An example hunt for these specific threat vectors, might leverage our Storyline Active Response (STAR) cloud-based detection and response engine. It allows security teams to create custom rules, automate responses, and enhance threat visibility. STAR empowers enterprises to proactively detect and respond to threats tailored to their unique environments. Below are three examples of SentinelOne detecting real time malicious activities related to SageMaker:



Note that for the above, Purple AI has auto-generated a summary of the alert to speed and increase comprehension, provided community context for the alert, and a quick start into further investigation of the activity in question. As with all alerts, the top panel provides quick navigation for security teams to build a no-code Hyperautomation workflow for future alerts of the same kind.

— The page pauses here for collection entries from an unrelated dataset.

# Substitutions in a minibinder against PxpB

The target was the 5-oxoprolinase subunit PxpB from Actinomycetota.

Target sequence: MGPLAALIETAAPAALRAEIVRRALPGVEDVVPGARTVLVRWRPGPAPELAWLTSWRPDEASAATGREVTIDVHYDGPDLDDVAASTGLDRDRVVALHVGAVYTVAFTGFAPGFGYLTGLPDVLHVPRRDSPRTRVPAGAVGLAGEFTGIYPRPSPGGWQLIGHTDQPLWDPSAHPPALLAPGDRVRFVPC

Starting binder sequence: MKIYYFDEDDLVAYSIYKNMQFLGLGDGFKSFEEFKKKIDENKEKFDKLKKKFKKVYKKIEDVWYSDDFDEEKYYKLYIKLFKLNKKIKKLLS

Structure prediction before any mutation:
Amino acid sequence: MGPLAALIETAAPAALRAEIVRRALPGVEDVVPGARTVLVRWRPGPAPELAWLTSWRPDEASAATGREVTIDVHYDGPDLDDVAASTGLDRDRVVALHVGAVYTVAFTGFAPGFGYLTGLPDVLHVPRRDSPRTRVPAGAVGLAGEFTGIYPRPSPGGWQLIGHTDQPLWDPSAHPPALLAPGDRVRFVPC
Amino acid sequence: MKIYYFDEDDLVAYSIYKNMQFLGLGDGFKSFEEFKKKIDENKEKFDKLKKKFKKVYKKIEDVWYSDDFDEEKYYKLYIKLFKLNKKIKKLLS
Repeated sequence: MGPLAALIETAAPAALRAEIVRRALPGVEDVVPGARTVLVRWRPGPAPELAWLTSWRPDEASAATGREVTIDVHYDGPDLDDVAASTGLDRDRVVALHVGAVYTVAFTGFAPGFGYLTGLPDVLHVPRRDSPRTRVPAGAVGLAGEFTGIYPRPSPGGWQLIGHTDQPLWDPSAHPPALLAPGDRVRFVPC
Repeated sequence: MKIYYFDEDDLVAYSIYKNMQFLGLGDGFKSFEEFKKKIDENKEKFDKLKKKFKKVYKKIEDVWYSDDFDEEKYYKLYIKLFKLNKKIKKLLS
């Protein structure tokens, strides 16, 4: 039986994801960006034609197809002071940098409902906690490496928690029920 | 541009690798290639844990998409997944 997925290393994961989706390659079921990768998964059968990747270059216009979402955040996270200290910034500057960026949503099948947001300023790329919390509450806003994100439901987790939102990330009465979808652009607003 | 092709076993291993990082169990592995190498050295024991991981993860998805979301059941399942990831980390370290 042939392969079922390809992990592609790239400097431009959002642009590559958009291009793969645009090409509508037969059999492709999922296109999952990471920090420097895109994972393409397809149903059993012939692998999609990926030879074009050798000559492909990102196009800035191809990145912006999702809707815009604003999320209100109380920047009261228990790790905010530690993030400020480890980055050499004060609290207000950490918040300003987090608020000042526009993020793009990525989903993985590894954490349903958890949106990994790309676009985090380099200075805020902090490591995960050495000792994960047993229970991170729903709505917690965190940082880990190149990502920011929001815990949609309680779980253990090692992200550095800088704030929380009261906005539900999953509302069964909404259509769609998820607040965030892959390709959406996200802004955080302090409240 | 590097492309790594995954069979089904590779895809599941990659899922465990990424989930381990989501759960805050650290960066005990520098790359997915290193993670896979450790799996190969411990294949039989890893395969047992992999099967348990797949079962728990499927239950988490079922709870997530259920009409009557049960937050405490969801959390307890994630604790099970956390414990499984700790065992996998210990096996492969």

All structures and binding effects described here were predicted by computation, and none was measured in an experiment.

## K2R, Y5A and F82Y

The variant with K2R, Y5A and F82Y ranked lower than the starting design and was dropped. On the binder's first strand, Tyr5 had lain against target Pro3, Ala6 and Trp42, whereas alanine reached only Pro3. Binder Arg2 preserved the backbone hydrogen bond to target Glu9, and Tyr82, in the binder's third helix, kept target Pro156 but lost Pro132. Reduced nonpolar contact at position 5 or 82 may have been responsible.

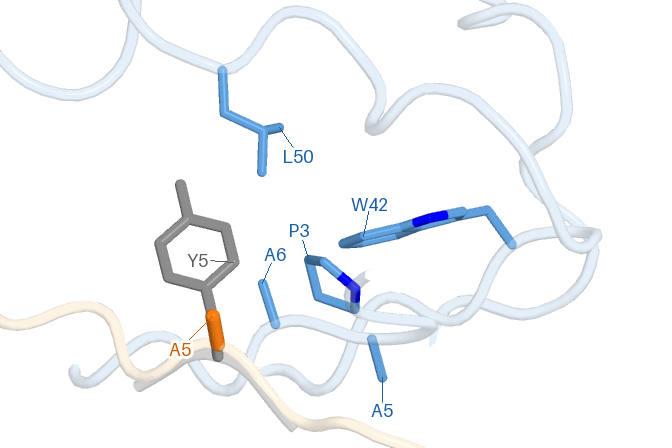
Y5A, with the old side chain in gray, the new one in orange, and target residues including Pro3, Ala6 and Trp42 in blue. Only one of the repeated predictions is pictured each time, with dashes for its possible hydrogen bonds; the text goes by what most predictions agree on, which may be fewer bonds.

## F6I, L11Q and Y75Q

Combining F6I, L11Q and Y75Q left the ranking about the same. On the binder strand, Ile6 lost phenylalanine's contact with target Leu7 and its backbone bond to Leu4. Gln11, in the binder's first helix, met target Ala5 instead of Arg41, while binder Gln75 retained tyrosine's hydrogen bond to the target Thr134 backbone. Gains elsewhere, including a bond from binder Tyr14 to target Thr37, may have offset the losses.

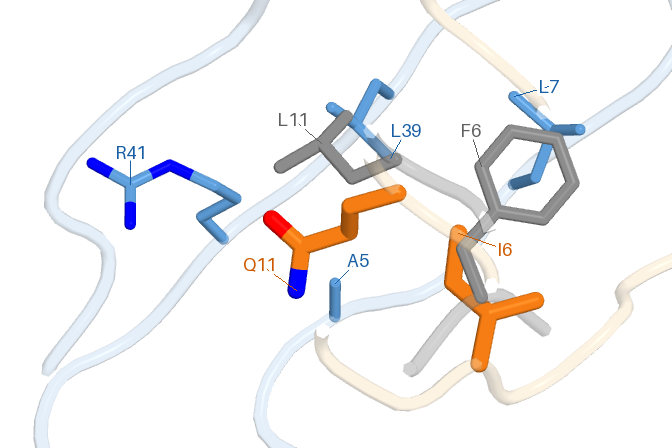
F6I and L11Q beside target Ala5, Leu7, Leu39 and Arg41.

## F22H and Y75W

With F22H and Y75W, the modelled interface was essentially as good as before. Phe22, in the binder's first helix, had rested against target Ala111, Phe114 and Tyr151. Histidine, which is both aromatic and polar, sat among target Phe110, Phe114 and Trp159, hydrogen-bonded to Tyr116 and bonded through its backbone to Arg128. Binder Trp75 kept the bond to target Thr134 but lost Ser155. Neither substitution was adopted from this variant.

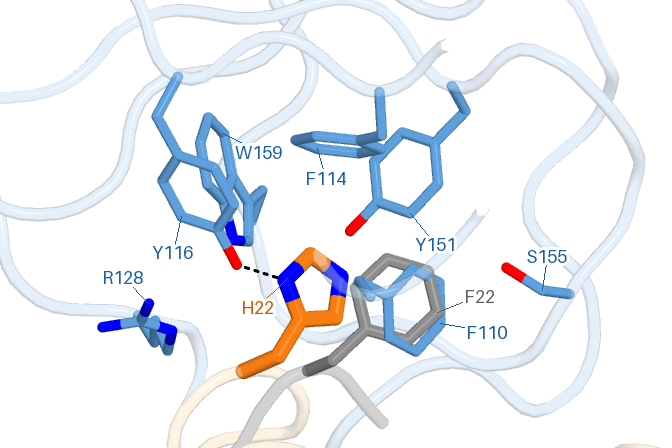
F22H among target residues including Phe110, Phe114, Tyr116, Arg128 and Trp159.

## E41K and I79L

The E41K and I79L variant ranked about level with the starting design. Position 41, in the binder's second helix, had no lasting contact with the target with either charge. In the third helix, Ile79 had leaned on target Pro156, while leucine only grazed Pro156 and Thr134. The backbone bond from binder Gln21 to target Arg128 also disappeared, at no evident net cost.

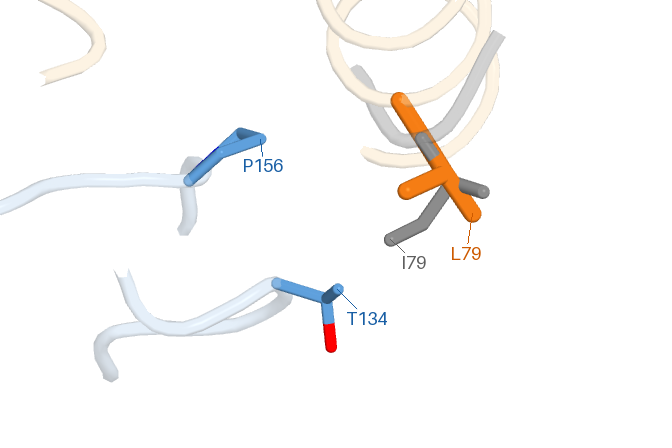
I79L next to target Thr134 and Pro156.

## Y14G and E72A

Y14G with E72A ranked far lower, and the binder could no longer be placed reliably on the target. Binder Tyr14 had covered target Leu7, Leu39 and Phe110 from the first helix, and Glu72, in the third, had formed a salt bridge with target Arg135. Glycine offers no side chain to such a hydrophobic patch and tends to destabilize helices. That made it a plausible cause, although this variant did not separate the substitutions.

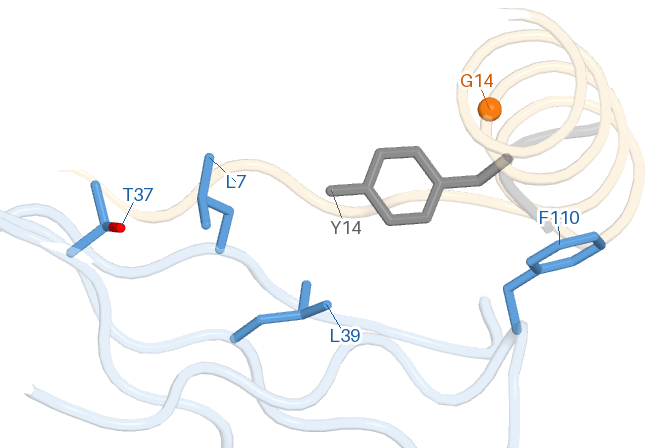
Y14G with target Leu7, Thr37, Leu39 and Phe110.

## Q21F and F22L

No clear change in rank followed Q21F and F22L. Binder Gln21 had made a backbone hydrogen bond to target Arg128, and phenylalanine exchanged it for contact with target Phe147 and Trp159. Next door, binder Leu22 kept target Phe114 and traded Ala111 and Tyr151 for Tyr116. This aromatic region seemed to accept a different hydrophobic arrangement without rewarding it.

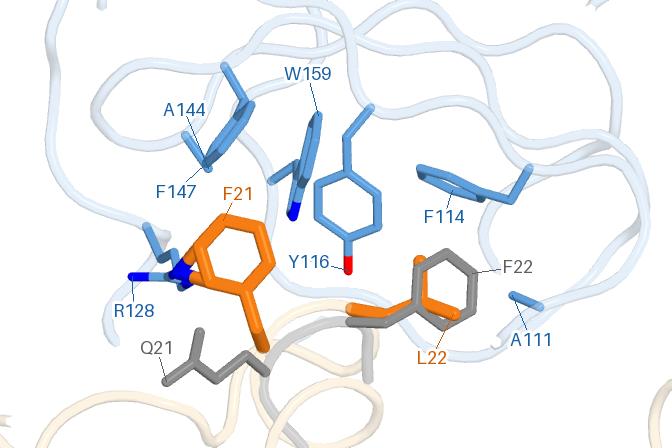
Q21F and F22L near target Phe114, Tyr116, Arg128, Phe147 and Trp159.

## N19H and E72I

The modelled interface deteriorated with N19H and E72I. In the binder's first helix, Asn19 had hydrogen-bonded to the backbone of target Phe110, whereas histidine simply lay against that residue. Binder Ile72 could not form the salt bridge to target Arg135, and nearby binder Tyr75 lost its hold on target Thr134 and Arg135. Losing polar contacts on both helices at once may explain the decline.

Singularity Cloud Security empowers today’s organizations with AI-driven, automated protection that is tailored to protect dynamic cloud environments. By unifying agentless visibility and real-time workload defense, it reduces complexity while enhancing threat detection and response. Shifting security left, hunting for exploitable risk, and detecting and responding to real-time malicious activity, Singularity Cloud Security provides a layered defense to the threat vectors of today and tomorrow. Businesses can stay agile, secure, and resilient against the fast-evolving cyber risks developing across multi-cloud infrastructures.
Conclusion
In this post, we demonstrated multiple ways to misuse the default attached role in SageMaker’s quick setup configuration, highlighting the security risks inherent in overly permissive IAM policies. While Jupyter notebooks offer a powerful environment for ML development, their default settings can inadvertently expose AWS resources to unintended access. These findings underscore the importance of enforcing least privilege principles, auditing IAM roles, and implementing guardrails such as SCPs, VPC constraints, and custom permissions.
To support a secure and compliant ML infrastructure in AWS, we encourage readers to follow best practices outlined in AWS’s guidance on Identity Management and Network Management for SageMaker.